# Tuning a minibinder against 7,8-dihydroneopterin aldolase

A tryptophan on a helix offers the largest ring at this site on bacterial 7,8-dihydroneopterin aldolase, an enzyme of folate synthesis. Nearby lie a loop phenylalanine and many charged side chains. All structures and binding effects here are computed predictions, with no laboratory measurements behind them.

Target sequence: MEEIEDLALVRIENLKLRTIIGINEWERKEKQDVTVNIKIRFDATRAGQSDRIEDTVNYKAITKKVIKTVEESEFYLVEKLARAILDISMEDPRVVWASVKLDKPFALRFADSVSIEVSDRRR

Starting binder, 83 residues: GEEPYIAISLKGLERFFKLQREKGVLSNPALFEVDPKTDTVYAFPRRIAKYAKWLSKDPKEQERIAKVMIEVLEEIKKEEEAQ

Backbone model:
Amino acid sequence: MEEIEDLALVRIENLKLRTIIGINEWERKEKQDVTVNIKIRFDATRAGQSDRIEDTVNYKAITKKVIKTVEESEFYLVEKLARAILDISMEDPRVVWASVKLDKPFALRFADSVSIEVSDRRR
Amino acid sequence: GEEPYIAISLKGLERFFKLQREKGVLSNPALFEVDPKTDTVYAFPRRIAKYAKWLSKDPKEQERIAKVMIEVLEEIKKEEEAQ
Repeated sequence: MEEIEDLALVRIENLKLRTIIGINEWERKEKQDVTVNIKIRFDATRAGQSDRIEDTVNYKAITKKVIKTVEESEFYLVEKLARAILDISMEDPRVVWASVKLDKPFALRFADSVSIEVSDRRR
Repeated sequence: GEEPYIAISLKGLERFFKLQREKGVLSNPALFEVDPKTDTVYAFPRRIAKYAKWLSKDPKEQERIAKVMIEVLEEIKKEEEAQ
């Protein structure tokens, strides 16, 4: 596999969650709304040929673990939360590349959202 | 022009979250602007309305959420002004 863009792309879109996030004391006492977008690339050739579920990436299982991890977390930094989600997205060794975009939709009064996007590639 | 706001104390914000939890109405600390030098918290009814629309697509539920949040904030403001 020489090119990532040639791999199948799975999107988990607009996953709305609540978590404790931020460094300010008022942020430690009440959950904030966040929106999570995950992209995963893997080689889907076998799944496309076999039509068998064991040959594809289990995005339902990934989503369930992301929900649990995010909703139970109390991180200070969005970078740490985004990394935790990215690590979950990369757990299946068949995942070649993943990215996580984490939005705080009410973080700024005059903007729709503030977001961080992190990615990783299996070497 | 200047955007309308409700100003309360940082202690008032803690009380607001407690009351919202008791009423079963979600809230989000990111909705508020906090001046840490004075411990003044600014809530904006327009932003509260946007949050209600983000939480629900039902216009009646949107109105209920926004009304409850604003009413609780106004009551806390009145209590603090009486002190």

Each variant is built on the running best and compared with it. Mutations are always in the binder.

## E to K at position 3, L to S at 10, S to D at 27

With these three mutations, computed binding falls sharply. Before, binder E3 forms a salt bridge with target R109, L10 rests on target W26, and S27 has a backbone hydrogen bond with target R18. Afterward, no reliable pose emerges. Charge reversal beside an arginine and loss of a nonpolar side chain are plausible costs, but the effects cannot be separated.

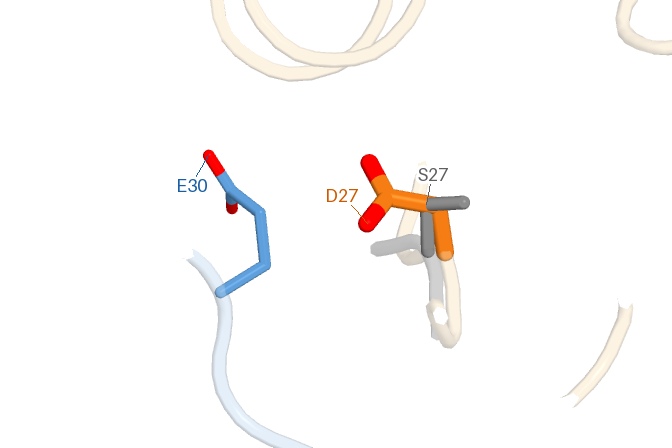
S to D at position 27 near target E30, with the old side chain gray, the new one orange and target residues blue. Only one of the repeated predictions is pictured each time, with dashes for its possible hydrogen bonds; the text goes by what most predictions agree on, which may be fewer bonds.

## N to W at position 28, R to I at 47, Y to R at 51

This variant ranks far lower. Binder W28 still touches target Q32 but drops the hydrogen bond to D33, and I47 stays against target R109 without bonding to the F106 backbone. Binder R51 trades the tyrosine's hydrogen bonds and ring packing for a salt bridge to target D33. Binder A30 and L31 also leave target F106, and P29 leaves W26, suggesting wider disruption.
────────────────────────────────────────
_What is needed_
Copy each line of the listing that contains the string "Amino".

_Your response_
Amino acid sequence: MEEIEDLALVRIENLKLRTIIGINEWERKEKQDVTVNIKIRFDATRAGQSDRIEDTVNYKAITKKVIKTVEESEFYLVEKLARAILDISMEDPRVVWASVKLDKPFALRFADSVSIEVSDRRR
Amino acid sequence: GEEPYIAISLKGLERFFKLQREKGVLSNPALFEVDPKTDTVYAFPRRIAKYAKWLSKDPKEQERIAKVMIEVLEEIKKEEEAQ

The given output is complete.